マンション群を過ぎるとやっと旧東海道に着きました。丁字路の正面には案内板があり、日本橋方面は左折です。

 

左折すると旧東海道は至極普通の住宅地の道でした。

 

    

9時前に旧東海道を歩き始めて約4分、右手の法面に「品濃一里塚」の標柱がありました。

 

歩いていた時は木が生い茂っていて気が付きませんでしたが後で調べたところ、道の両側の塚がともにほぼ当時の形で残っている所は、神奈川県ではこの一里塚だけであり、昭和41年に県の史跡に指定されています。グーグルアースで見ると緑の塚が残っているのがよくわかります。現在塚は公園になっています。

 

品濃一里塚は、日本橋から数えて9番目の一里塚で保土谷宿と戸塚宿の間に位置していて、地元では一里山と呼ばれていました。東の塚は平戸村内に西の塚は品濃村内に位置し、西の塚には榎が植えられていました。

 

    

一里塚から2分弱歩くと、右手の竹やぶの中に「庚申塔」がポツンと立っていましたが、普通なら気づかないような場所でした。

 

    

庚申塔から少し歩くと、旧東海道の道幅は広くなり歩道も整備されている緩やかな上り坂になりましたが、その歩道の中に「焼餅坂」と書かれた標柱が立っていました。「焼餅坂」は当時の品濃村と平戸村の境にあり、約160mの坂道でした。坂の傍らの茶店で焼餅を売っていたので「焼餅坂」と名付けられたといいます。別名「牡丹餅坂」とも呼ばれているそうです。戸塚を描いた浮世絵には山坂や焼餅の絵がしばしば登場しています。

 

「焼餅坂」を上りきると「境木地蔵尊前交差点」に着き右折しました。

 

    

右折した交差点脇には、「戸塚宿周辺散策案内図」と戸塚宿の説明がありました。

 

戸塚宿の成立は、慶長9年(1604)で隣宿である藤沢、保土谷から3年後でした。日本橋から数えて5番目の宿場町で、日本橋から10里半の距離で、朝江戸を発った当時の旅人の一番目の宿場地として最適であり、さらに鎌倉への道、大山参詣の道の分岐の宿として大いに賑わっていました。

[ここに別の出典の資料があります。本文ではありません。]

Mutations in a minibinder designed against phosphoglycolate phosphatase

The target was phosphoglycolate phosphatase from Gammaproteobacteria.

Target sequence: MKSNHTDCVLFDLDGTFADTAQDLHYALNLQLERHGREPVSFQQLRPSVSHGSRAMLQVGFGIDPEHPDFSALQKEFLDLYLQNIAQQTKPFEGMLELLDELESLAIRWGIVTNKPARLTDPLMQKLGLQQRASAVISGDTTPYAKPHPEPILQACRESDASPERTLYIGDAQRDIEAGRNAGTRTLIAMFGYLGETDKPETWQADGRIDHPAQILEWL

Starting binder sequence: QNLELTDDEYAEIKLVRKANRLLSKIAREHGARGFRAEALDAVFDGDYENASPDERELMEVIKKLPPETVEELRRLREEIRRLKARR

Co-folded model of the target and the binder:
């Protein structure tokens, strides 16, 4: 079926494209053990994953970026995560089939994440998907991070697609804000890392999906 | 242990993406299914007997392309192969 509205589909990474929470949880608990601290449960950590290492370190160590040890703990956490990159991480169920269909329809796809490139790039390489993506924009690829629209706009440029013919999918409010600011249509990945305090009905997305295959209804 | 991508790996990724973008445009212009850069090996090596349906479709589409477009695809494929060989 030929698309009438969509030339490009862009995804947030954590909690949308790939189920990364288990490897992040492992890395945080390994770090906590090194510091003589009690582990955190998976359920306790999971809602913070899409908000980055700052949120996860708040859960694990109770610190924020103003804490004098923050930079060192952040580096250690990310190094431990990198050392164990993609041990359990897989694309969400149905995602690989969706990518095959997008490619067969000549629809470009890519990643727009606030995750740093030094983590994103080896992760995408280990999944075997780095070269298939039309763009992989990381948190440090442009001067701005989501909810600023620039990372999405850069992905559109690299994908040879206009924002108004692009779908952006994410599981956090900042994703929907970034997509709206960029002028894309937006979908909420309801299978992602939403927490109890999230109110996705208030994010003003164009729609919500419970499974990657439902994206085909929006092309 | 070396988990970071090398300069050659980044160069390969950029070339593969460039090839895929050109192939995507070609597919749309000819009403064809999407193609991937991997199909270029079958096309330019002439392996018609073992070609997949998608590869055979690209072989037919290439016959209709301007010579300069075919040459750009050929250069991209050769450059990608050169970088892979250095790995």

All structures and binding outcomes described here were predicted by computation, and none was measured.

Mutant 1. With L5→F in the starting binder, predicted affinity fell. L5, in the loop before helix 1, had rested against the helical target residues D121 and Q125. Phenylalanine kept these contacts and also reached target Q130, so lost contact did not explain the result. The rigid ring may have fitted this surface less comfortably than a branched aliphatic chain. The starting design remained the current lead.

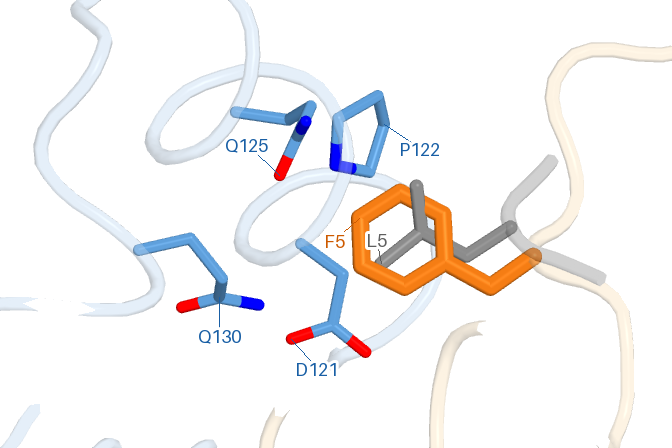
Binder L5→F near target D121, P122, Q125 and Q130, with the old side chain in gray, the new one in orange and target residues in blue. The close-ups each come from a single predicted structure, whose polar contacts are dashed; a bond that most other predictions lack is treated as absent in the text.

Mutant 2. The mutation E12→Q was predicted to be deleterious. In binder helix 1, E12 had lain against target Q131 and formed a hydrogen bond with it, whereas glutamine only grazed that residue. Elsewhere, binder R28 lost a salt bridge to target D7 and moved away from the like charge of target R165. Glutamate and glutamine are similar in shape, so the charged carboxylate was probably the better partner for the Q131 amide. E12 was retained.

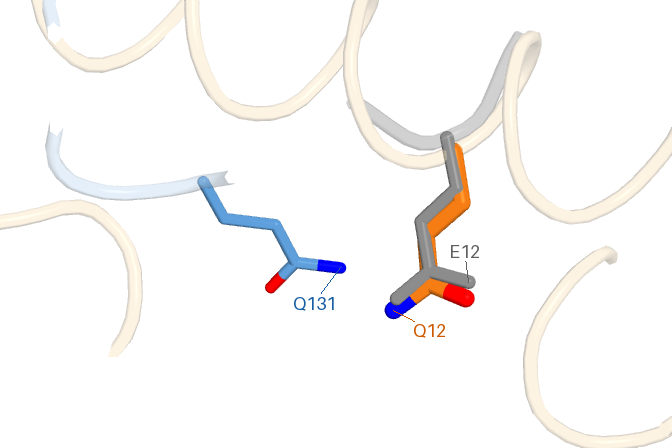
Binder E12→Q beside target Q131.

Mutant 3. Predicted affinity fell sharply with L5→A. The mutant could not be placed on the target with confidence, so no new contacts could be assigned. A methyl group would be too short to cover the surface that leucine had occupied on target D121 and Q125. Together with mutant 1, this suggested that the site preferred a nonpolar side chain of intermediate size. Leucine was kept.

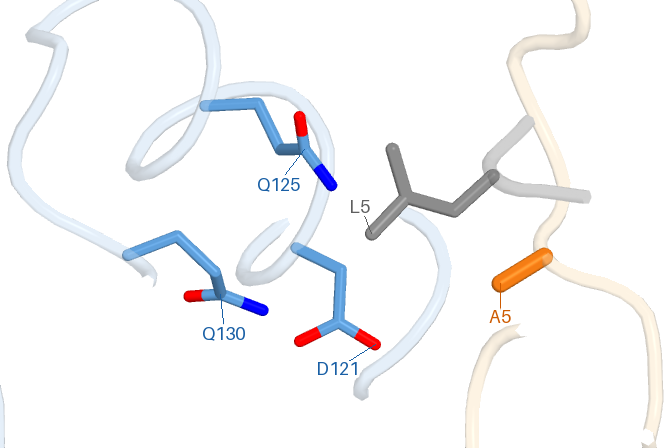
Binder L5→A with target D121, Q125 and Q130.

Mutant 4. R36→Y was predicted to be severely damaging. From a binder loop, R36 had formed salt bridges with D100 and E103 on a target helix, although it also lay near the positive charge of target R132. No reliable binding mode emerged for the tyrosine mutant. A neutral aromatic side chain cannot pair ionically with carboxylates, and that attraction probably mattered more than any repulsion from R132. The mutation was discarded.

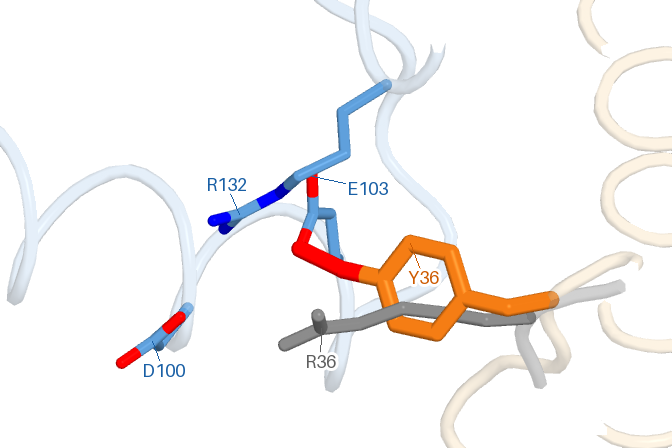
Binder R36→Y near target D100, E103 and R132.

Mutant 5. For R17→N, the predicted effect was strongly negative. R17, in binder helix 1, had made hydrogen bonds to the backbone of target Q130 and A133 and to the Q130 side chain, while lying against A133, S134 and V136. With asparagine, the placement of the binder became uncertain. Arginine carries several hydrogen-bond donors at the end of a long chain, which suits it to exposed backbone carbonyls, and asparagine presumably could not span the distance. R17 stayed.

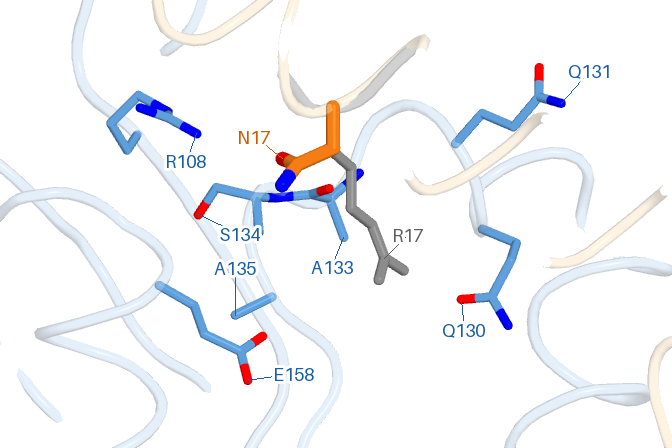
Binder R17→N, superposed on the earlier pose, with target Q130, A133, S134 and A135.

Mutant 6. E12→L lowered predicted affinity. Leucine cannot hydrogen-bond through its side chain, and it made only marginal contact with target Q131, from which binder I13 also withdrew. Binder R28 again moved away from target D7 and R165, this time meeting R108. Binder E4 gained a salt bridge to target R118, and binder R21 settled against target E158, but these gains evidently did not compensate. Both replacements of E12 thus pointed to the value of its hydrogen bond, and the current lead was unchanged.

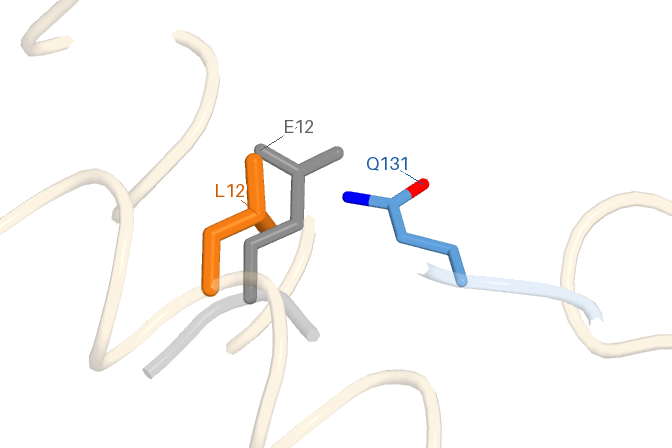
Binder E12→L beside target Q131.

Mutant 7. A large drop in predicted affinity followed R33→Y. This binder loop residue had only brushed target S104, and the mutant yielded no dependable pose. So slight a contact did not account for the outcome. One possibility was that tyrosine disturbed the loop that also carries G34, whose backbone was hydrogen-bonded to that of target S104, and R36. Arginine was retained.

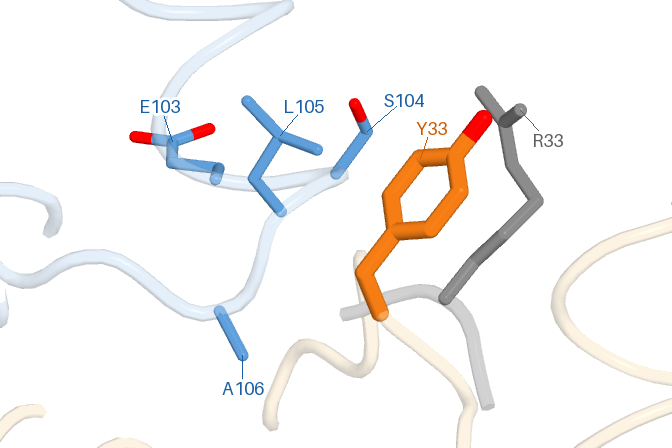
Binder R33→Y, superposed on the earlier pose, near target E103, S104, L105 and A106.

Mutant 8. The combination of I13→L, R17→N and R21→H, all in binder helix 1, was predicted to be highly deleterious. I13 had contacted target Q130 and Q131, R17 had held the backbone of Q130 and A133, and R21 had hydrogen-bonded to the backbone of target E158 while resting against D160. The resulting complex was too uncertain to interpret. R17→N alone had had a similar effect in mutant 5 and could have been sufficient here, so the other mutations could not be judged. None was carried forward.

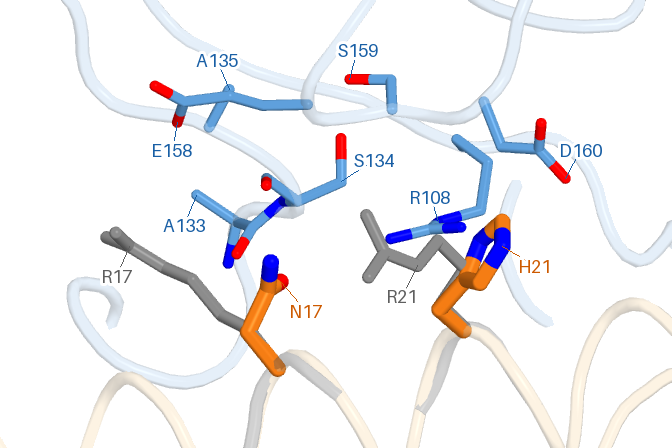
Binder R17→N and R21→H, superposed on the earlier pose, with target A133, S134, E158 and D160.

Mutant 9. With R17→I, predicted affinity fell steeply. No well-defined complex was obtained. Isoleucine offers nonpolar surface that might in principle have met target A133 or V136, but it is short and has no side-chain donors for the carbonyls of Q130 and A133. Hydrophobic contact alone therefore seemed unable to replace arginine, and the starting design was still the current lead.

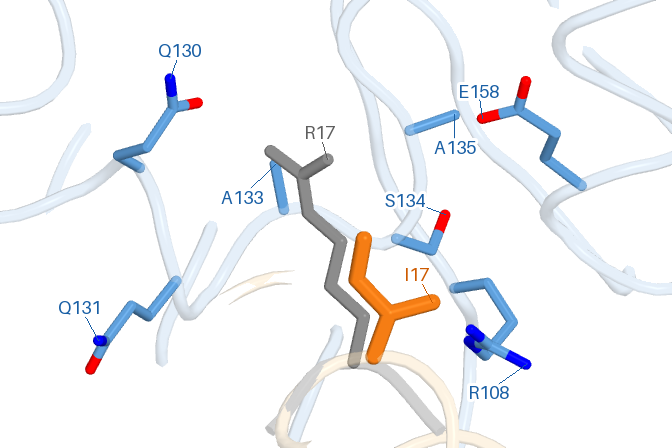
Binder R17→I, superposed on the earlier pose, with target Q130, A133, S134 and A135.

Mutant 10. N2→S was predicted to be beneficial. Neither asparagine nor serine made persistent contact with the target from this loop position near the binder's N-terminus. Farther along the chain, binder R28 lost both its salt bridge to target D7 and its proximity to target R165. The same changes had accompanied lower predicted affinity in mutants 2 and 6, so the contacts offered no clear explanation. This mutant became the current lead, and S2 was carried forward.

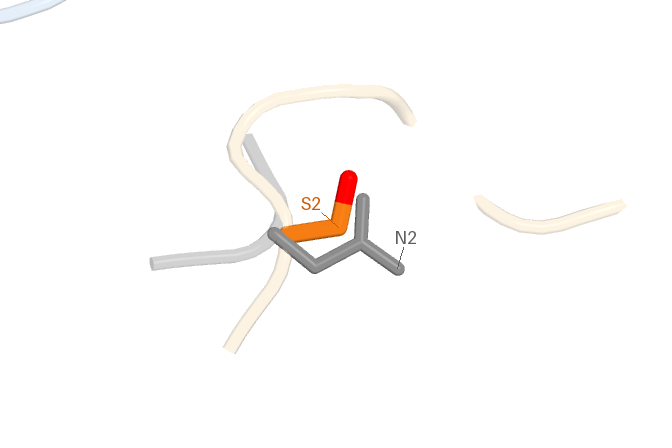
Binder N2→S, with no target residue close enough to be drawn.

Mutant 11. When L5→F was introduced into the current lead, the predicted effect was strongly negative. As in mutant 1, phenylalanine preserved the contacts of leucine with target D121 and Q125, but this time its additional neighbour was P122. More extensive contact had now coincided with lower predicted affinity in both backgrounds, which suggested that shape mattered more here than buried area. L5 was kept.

宿内の人口は2900人余り、家数は613軒、本陣は2,脇本陣は3,旅籠は75軒と東海道では10番目に旅籠の多い宿場で、2つの見付に挟まれた約2.3kmの長さでした。

 

    

案内図の十数メートル先に「境木立場跡」の説明板がありました。

境木の立場は権太坂、焼餅坂、信濃坂と難所が続くなか、見晴らしの良い高台で西に富士山、東に江戸湾を望む眺望がすばらしく、旅人が必ず足を止める場所でした。境木の茶屋の中でも特に若林家には、明治中期まで黒塗りの馬乗門や本陣さながらの構えの建物があり、参勤交代の大名までもが利用したと伝えられています。

 

道路の反対側には、「東海道保土谷宿」側面に「武相国境之木」と書かれた標柱が立っていて、柱の下の円形の台には東海道の宿場町の名も刻まれていました。このモニュメントは平成17年に設置されました。

ここは武蔵国と相模国の国境で、江戸時代にはそのしるしとして傍示杭(ぼうじぐい)あるいは境杭(さかいぐい)と呼ばれる木柱が建てられ、「境木」の地名の由来になったと伝えられます。またケヤキの大木があったとの説もあります。

 

    

「武相国境之木」の標柱の後ろに「境木地蔵尊」がありましたが、その入口階段横に立て看板があり「鐘楼 野毛山の時の鐘」についての説明がありました。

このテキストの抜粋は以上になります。